あくまで一時的な仮身だと思うから手持ちの鎧に封じたのだ。
出て行ってくれないと鎧を使えない。
『アンタだったら黙って消えるの?』
僕だって死など拒否して生にしがみつくだろう。
とはいえ、これは自分の事ではなくゼタの話だ。
「諦めてさ、言葉だけ遺して消えてよ」
『アンタね!』
恨みがましく壁をバンバンと叩いているものの、他にどうしようもないのも事実だ。
こんなにこじれるのなら反魂術なんて使わずに、ただ悼んでいればよかった。
「“生ける鎧”を地上に連れ出すワケにはいかないし……」
「暴れないなら連れてきゃいいじゃねえか」
カルコーマがしかめっ面でぼやく。
「どうせそのコウモリだって連れ出してるんだ。大差ねえよ」
大コウモリの幼体と魔法生物では大きく違う気もするけど。
僕だってゼタが暴れたり噛みついたり夜に遠吠えしたり毛を散らすから意地悪をしている訳じゃない。
「簡単にはいかないですよ。外は魔力も薄いし」
もともと肉体を持つコルネリと肉体を無くしたゼタでは様々な前提が異なる。
一応、きちんと封印してあるので鎧の内部に充満した魔力が抜けることはないと思うけど、それでも動いているとすぐに魔力が尽きてしまうだろう。
……まあ、それでもいいのかな。
『私はエランジェスを殺すまで諦めない』
ゼタの書いた文字を読んで僕は顔をしかめた。
かつて屈辱的にいたぶられた情景が脳裏に浮かび、胃が痛む。あんなヤツとは関わりたくない。

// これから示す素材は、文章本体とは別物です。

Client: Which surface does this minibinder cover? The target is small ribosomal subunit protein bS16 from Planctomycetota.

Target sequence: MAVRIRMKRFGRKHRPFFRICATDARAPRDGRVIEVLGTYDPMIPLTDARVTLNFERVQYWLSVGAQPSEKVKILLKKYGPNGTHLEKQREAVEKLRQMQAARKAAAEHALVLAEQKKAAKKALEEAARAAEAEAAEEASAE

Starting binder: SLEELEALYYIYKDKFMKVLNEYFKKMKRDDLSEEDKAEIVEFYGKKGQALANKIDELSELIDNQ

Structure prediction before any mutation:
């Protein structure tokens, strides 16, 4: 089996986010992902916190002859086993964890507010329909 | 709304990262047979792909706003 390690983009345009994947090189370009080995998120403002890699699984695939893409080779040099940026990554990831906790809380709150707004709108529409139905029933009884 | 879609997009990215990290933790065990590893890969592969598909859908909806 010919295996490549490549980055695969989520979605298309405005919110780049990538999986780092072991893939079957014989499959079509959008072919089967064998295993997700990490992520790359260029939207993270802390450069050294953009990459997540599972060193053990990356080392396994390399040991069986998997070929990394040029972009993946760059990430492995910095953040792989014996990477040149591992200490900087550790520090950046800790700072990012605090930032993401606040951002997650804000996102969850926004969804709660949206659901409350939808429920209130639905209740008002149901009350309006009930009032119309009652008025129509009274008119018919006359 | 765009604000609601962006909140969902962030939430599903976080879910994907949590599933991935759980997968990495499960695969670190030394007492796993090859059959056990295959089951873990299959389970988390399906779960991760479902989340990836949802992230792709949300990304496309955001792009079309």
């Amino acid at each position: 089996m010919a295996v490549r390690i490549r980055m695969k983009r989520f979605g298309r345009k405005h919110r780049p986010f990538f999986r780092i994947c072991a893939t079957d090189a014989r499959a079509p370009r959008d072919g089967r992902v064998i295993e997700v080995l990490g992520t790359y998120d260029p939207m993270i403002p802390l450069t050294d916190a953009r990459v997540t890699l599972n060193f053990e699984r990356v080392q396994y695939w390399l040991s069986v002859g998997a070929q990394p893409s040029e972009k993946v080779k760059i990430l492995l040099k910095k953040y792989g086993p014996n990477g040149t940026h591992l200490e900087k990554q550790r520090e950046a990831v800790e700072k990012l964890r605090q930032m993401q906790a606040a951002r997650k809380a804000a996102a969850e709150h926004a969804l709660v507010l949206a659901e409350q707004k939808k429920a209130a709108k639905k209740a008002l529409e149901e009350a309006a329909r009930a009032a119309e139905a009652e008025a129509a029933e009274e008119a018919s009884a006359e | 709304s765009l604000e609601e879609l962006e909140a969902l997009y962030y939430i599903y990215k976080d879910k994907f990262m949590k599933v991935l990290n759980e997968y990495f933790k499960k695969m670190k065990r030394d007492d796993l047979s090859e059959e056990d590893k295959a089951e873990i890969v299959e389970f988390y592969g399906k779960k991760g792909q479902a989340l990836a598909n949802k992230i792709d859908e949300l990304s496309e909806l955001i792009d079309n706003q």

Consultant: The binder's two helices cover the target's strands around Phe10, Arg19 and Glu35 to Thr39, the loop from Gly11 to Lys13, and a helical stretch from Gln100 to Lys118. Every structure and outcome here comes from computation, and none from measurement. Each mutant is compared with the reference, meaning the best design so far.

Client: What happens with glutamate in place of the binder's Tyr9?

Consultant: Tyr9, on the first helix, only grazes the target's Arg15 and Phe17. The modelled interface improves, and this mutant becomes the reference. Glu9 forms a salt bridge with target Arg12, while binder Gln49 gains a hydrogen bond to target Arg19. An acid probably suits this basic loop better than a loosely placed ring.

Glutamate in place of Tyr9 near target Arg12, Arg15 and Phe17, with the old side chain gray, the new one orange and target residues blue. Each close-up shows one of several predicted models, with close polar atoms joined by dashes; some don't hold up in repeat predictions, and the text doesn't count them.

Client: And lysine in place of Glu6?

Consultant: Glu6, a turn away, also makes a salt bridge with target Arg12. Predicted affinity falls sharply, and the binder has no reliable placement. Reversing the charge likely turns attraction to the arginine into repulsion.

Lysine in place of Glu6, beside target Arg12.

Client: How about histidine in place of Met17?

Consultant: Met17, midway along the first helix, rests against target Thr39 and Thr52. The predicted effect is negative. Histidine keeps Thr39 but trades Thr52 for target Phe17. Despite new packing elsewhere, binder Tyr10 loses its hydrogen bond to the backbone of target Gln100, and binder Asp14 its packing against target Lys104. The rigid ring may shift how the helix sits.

「無理だよ。君は迷宮から出られないしあの男は迷宮には立ち入らない」
『だから、外に出る方法を考えなさい!』
一応、無いではない。
召喚用に作成したゴーレムは通常、魔力を湛えた亜空間に保存しておくのだ。
そうして、必要なときには取り出して戦わせる。
だけど、そうなると僕がエランジェスの近くまで行って彼女を呼び出さなければならない。
それは嫌だ。
「無理だね」
精一杯申し訳なさそうに呟く僕に、ゼタは踊りながら……多分もどかしい故の抗議体操なのだろう。壁に書き殴った。
『嘘つけ!』
そんなに付き合いが深いわけでもないのに、彼女は嫌いだからこそ僕の事を理解している。
ここは地下二十階だ。あまり長居もしたくない。
「じゃあ、とりあえずどうなるかは別にして地上には連れ出してあげる。居心地とかは知らないからね」
とりあえずこの場がごまかせればいい。
この後、都市を去ったエランジェスに会うことはまず無いから、彼女は体のいいゴーレムとして使えるだろう。
その中で壊れてしまえば仕方ないし、彼女が途中で諦めるのもまた、仕方が無い。
僕は渋々、彼女に召喚術を説明した。